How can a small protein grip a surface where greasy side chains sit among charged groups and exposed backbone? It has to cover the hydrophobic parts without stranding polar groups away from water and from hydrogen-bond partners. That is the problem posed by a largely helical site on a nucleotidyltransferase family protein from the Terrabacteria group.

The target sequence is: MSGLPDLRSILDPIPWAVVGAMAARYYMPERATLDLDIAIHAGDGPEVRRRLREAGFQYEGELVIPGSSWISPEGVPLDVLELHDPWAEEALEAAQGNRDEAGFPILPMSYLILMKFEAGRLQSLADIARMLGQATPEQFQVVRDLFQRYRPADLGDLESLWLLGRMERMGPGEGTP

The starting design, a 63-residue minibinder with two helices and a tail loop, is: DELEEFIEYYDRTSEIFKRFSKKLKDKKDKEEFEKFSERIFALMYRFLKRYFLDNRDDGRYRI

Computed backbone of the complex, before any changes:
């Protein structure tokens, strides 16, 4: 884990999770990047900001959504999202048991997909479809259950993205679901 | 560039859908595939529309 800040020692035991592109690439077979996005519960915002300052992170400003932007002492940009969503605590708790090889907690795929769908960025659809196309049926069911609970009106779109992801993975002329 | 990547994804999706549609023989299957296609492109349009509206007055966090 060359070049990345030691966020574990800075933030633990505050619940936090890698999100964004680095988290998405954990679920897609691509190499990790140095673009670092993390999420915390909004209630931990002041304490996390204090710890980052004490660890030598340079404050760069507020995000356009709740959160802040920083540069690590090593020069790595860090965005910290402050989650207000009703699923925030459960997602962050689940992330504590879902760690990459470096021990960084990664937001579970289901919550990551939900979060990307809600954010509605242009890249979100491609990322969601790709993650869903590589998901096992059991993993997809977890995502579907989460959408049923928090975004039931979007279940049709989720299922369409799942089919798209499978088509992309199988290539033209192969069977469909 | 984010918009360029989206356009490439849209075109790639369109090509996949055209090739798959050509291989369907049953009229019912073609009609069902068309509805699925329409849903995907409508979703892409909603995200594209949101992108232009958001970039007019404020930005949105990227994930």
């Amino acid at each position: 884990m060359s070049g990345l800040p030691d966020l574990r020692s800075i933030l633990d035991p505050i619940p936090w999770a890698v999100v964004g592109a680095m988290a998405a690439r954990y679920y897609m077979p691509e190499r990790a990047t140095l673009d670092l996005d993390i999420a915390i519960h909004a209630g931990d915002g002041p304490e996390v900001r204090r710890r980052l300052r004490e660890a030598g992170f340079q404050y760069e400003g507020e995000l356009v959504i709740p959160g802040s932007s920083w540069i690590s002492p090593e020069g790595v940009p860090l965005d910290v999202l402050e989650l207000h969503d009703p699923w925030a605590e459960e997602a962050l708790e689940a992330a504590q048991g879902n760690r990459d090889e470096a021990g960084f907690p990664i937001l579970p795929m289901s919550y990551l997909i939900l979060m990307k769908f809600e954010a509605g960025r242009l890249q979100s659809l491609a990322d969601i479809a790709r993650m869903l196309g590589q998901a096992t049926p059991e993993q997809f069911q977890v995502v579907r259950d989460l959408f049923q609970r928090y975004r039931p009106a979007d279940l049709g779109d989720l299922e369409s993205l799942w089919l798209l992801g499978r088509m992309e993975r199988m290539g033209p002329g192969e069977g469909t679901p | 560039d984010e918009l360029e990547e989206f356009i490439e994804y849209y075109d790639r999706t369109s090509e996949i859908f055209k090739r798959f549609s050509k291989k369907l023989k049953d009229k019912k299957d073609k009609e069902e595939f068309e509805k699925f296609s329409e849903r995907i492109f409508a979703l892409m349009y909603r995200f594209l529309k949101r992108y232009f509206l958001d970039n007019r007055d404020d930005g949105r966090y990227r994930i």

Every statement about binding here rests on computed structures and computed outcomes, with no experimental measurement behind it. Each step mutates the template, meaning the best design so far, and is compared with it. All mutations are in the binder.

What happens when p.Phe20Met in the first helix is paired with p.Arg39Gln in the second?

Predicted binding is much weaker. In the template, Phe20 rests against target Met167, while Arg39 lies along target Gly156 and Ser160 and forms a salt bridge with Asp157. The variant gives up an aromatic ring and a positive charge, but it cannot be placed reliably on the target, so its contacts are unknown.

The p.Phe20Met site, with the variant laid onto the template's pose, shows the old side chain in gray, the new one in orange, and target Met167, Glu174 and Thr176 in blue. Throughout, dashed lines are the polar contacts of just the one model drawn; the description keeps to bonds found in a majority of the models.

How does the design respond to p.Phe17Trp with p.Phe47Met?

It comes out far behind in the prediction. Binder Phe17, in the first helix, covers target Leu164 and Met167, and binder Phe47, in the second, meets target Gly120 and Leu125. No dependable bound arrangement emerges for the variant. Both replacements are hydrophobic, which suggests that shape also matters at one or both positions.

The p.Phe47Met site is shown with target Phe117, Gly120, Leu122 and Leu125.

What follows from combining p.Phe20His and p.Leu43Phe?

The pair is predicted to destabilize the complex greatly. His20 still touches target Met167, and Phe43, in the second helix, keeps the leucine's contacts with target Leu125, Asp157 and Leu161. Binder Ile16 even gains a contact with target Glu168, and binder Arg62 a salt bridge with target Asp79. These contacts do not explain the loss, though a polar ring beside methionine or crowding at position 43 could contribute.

-*-

◆ PROBLEM REQUIREMENTS: All lines in the listing above with the string "keeps" should be returned.

◆ TASK ANSWER:
The p.Phe20Met site, with the variant laid onto the template's pose, shows the old side chain in gray, the new one in orange, and target Met167, Glu174 and Thr176 in blue. Throughout, dashed lines are the polar contacts of just the one model drawn; the description keeps to bonds found in a majority of the models.
The pair is predicted to destabilize the complex greatly. His20 still touches target Met167, and Phe43, in the second helix, keeps the leucine's contacts with target Leu125, Asp157 and Leu161. Binder Ile16 even gains a contact with target Glu168, and binder Arg62 a salt bridge with target Asp79. These contacts do not explain the loss, though a polar ring beside methionine or crowding at position 43 could contribute.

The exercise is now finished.